IF IT'S A WAR FOR TERRITORY WITH ANOTHER EMPIRE (note: it's super inefficient to have only 5 types of ships in this scenario, 12+ is highly recommended):

- transporter (troops & supplies & fuel)

- main combat ship

- recon & rescue & escort ship (actually these functions should be split, it makes sense only due to 5 types restriction)

- support & hospital & repair ship (mobile base), containing a small contingent of fighters for defence and Point Defence weapons

- flagship to command the fleet (containing also fighters, long range communication systems, also should be able to function as a basic front line base (repair, hospital, minimum recreation, etc))

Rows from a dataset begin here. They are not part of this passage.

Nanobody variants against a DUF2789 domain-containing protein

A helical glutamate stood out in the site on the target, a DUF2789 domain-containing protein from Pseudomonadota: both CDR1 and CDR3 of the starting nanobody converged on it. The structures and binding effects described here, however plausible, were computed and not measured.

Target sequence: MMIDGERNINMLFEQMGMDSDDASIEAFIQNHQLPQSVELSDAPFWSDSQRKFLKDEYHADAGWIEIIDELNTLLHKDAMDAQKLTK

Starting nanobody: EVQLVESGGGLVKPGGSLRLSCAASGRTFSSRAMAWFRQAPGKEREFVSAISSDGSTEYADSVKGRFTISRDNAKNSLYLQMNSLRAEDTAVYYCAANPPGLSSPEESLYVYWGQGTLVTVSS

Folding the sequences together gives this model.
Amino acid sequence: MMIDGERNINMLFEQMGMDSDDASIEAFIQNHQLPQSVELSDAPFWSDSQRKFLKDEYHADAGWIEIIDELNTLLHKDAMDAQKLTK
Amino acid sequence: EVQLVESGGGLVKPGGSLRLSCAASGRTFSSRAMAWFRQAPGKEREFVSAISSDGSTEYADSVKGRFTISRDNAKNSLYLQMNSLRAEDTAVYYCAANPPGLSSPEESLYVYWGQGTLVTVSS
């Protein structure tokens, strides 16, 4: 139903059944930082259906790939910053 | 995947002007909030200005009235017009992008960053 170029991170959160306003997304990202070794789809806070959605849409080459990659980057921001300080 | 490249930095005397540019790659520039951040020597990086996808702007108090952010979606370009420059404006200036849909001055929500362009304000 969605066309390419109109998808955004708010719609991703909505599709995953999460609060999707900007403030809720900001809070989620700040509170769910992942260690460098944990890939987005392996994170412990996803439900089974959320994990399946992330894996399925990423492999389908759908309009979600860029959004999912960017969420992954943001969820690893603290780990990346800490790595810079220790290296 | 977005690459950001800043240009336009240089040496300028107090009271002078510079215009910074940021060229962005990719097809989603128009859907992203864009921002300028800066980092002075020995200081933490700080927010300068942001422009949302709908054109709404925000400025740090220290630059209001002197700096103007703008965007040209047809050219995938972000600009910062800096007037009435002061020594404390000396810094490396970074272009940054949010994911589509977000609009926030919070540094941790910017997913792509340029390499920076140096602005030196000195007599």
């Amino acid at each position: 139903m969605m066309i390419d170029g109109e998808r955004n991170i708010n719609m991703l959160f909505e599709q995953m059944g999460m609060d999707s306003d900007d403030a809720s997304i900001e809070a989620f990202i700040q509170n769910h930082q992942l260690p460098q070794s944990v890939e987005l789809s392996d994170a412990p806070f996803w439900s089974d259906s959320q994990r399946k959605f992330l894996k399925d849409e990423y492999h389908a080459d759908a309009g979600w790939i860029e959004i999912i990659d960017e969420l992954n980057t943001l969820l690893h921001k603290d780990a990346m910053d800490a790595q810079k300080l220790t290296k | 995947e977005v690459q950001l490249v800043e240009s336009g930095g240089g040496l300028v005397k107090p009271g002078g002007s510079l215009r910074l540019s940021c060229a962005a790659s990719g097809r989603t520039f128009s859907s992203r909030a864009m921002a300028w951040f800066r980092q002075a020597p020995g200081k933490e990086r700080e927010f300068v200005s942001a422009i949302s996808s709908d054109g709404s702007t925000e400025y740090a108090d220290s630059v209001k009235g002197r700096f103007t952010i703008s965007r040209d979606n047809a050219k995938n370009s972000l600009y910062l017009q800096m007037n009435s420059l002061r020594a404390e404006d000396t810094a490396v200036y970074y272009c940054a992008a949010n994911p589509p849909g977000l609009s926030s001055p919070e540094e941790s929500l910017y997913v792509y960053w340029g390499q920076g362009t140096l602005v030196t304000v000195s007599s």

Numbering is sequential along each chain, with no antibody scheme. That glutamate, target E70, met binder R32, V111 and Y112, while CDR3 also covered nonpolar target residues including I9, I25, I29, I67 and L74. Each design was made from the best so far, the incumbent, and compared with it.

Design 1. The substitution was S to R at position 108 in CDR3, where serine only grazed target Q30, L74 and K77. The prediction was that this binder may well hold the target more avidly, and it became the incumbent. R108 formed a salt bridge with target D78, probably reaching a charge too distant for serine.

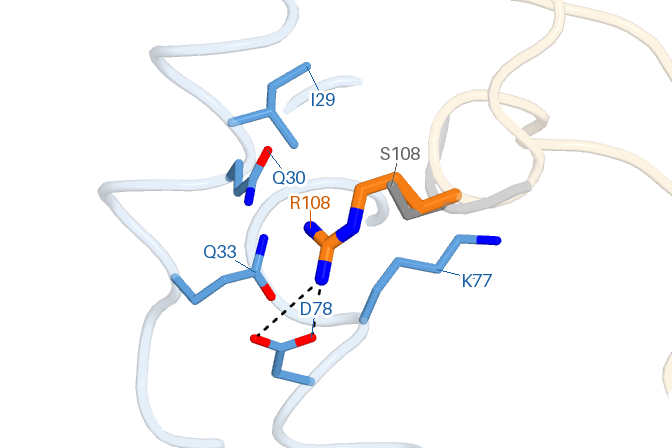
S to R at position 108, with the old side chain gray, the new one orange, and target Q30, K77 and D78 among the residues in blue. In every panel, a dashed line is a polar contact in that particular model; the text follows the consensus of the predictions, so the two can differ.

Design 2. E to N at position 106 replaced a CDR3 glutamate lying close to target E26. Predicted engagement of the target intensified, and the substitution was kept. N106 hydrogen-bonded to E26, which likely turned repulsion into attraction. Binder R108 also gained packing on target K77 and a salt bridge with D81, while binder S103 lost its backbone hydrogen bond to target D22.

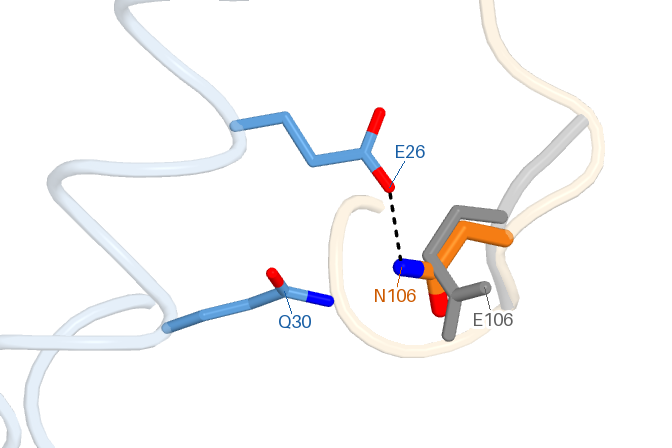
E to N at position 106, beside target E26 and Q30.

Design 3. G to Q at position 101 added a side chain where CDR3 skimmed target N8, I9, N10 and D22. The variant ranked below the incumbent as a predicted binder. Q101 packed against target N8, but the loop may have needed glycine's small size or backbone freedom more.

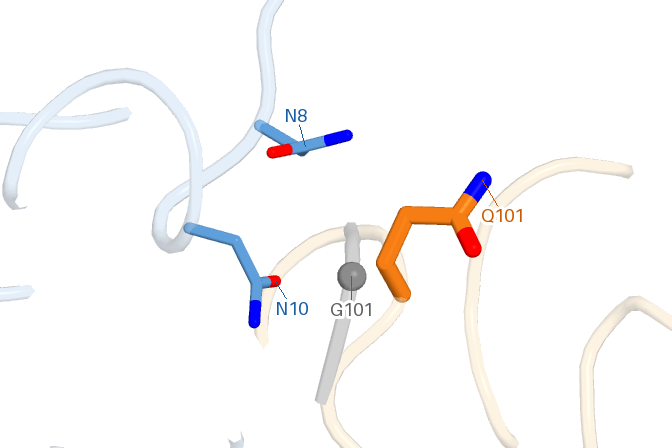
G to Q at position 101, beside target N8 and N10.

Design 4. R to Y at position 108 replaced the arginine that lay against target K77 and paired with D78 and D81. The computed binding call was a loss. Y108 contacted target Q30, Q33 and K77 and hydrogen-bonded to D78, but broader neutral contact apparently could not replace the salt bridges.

Stellar Monarch (4X, turn based, released): GDN forum topic - Twitter - Facebook - YouTube

Optimizing fleets and ship classes without knowing the combat rules of the game and the constraints on acceptable and unacceptable ships is impossible; the survey is actually about reasonable combat rules and constraints for various conceptions of "the real world 300 years from now fighting a space war".

Two example futures:

  • Reactionless drives and cheap energy sources (allowing practically unlimited range and constant intense acceleration and deceleration at the limit of passenger comfort for the whole duration of the trip, as opposed to firing rockets for a few minutes and coasting) are widely available, and as a consequence the whole solar system is colonized and well connected by fast flights, people routinely go to the Moon (a trip of a few hours) for the weekend in their family "car", and due to peace and prosperity the most advanced weapons are small lasers and railguns.
    When well-armed, slow and not stealth large fleets of malevolent aliens arrive without warning, the vastly prevalent strategy consists of suicide missions of remotely controlled and autonomous unmanned fleets of hastily repurposed inexpensive and mass-produced civilian ships: swarms of very small fighters defending and screening equally small "fire ships" carrying nukes, with the plan of detonating them as close as possible to the enemy fleets in deep space.
  • The same technology, but the war is against a terrorist faction, like the current conflict between Earth and Daesh. Space stations and other enclosed habitats would be breached by bombs, railguns, maybe heavy lasers, used by rather fancy military ships of various sizes, evolved from traditional sea ship types; but most of the conflict would consist of people (terrorists, police, invasion forces, concerned citizens, etc.), not of spaceships, and certainly not spaceship fleets lasting more than a single raid. Compared to Mobile Suit Gundam, a faster time scale, less Earth and more chasing terrorists around.

Omae Wa Mou Shindeiru

@acharis: you are defining a war doctrine. So much like any current country, you create an army that should be able to win against anything without being changed entirely

Lorenzo: and the exercise requires you make assumptions. This is part of the intended test.